La loi Rebsamen du 17 août 2015 relative au dialogue social et à l'emploi a assoupli le dispositif prévention de la pénibilité: elle a d'une part supprimé la fiche  individuelle de prévention des expositions et a, d'autre part, simplifié la procédure d'évaluation de l'exposition à la pénibilité (les employeurs pourront utiliser des référentiels de branche pour identifier les postes exposés). 
Enfin, pour la première fois, la loi reconnaît le syndrôme d'épuisement professionnel, plus communément appelé le "burn-out". 

- obligation de conclure un accord ou d’établir un plan d’action en faveur de la prévention de la pénibilité pour les entreprises d’au moins 50 salariés ou appartenant à un groupe de cette taille qui emploient au moins 50% de salariés exposé aux facteurs de risques liés à la pénibilité.

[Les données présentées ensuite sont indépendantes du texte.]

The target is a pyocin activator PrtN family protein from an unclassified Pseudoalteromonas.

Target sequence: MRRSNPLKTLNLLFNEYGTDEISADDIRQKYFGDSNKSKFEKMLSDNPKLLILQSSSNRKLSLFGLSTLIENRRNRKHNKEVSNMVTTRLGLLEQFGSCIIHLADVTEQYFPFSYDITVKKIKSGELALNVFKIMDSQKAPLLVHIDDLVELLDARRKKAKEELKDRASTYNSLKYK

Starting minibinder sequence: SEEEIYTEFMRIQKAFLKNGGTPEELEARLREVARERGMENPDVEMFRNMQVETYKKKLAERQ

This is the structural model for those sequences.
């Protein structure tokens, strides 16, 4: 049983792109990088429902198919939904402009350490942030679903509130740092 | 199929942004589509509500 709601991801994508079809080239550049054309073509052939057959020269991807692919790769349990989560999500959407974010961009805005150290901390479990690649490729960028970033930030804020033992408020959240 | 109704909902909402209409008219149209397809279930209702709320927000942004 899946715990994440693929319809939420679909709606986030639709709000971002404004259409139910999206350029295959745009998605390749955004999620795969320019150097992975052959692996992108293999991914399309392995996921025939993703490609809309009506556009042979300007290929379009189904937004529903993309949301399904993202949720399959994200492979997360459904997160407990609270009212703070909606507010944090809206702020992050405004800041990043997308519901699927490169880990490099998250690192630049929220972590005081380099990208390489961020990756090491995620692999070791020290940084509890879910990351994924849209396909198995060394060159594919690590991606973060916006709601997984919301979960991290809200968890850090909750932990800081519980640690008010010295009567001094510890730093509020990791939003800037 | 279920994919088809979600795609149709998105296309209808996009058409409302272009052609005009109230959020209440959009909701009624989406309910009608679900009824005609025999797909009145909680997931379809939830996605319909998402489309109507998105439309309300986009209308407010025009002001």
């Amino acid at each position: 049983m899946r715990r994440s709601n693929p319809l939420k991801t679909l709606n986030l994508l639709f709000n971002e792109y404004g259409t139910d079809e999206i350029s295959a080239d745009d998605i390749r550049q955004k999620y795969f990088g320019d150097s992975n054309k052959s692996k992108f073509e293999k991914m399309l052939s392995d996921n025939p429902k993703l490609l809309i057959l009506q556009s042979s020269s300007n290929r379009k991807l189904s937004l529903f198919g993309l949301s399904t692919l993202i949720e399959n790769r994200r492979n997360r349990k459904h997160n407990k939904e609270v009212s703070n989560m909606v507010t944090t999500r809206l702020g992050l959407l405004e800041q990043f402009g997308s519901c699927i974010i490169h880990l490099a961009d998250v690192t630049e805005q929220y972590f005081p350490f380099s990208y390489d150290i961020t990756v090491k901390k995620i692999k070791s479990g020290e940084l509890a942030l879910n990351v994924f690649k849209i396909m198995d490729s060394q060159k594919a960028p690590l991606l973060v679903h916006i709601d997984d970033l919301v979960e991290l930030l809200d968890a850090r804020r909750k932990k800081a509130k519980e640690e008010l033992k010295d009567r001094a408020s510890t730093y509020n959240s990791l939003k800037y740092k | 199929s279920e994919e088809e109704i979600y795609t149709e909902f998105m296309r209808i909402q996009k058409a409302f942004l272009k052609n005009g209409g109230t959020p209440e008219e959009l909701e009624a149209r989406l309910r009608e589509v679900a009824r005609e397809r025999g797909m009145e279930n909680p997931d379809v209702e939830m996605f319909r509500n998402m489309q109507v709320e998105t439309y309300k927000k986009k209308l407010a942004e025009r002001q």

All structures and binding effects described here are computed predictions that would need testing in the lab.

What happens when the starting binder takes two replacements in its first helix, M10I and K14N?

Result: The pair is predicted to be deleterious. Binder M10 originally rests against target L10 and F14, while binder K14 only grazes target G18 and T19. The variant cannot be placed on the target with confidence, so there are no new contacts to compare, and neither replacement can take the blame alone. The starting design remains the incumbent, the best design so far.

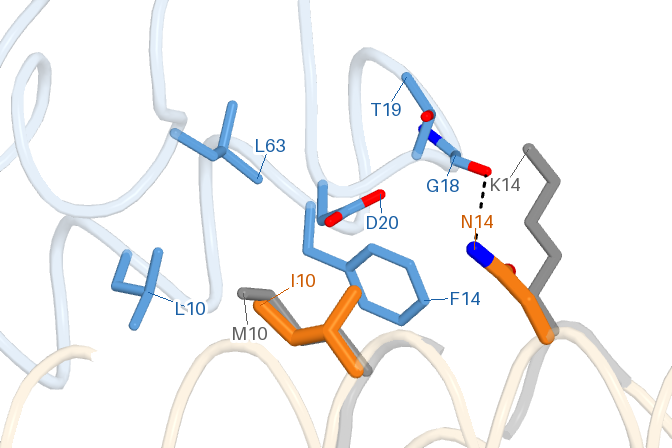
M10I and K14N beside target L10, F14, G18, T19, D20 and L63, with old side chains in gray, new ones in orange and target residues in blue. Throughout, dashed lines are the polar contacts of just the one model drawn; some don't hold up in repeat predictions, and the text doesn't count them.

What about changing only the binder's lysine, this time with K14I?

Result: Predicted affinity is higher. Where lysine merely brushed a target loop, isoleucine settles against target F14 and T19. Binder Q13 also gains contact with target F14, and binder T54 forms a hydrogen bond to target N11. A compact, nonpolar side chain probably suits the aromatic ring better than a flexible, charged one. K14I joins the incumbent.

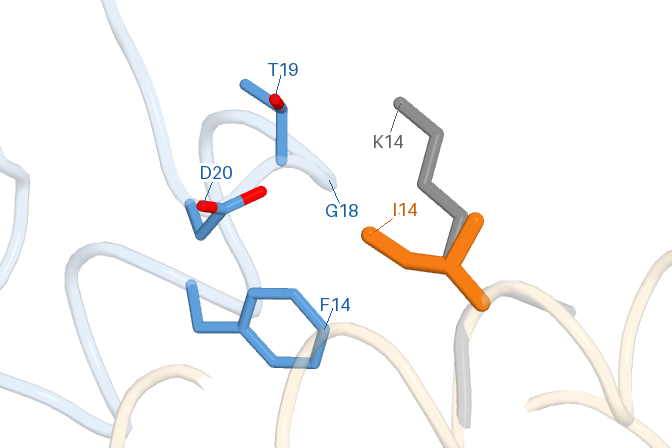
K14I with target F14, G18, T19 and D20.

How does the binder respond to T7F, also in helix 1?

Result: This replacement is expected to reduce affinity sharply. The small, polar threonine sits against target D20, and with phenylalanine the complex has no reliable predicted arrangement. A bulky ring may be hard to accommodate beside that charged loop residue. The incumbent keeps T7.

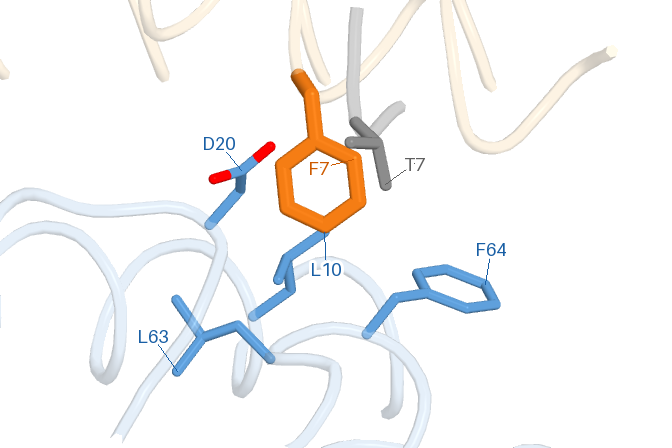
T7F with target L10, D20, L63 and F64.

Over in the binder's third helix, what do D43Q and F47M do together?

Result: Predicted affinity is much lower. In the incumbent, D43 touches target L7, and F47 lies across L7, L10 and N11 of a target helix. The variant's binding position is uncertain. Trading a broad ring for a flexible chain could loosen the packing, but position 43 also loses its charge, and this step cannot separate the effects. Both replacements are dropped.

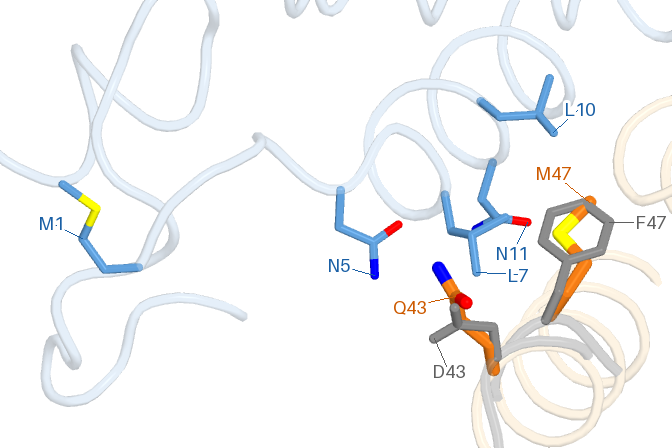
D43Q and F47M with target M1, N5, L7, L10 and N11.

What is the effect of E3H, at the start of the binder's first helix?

A défaut, les entreprises seront soumises à une pénalité.

  •  Le Comité d’Hygiène, de Sécurité et des Conditions de Travail (CHSCT)

Toute entreprise de 50 salariés et plus doit mettre en place un CHSCT. Ce comité contribue à :
la protection et  la sécurité des salariés et leur santé, tant physique que mentale,
l’amélioration des conditions de travail.
Concrètement, le CHSCT, par exemple :
- vérifie que les règles de santé et de sécurité sont appliquées ;
- inspecte à intervalles réguliers les locaux et les machines ;
- enquête sur les accidents du travail ou les maladies professionnelles ;
- propose toutes les actions de prévention qu’il juge utiles, y compris des actions de prévention contre le harcèlement moral et sexuel ;
- procède à l'analyse des risques professionnels auxquels peuvent être exposés les travailleurs et à l’analyse de l’exposition des salariés à des facteurs de pénibilité.
- intervient en cas de danger grave et imminent (art. L. 4614-12).
Le CHSCT doit également être consulté par l’employeur avant toute modification importante des conditions de travail (ex : mise en place du travail de nuit). Il peut aussi faire appel à un expert agréé.

  •  Droit de retrait

Si un salarié estime que sa situation de travail présente un danger grave et imminent pour sa vie ou sa santé, il a le droit d'arrêter son activité tant que le danger n’est pas écarté à condition de ne pas créer pour autrui une nouvelle situation de risque grave ou imminent. Dès lors que le retrait est légitime, votre employeur ne pourra ni vous sanctionner, ni opérer une retenue sur votre salaire. 
 

Pour aller plus loin :

- art. L. 4121-1 du Code du travail : obligation de sécurité de l’employeur.
- art. L. 1321-1 du Code du travail : règlement intérieur.
- art. L. 4221-1 du Code du travail : aménagement et sécurité des établissements et locaux de travail.
- art. L. 4131-2 du Code du travail : recours à un expert.
- art. L. 4161-1 du Code du travail : fiche de prévention des expositions.
- art. L. 4162-1 à 22 du Code du travail : Compte personnel de prévention de la pénibilité.
- art. L. 4163-1 à 4 du Code du travail : accords en faveur de la prévention de la pénibilité.
- art. L. 4611-1 du Code du travail : conditions de mise en place CHSCT.
- art. L. 4612-1 du Code du travail : missions du CHSCT.
- art. L. 4131-1 et suivants du Code du travail : droit d’alerte et de retrait.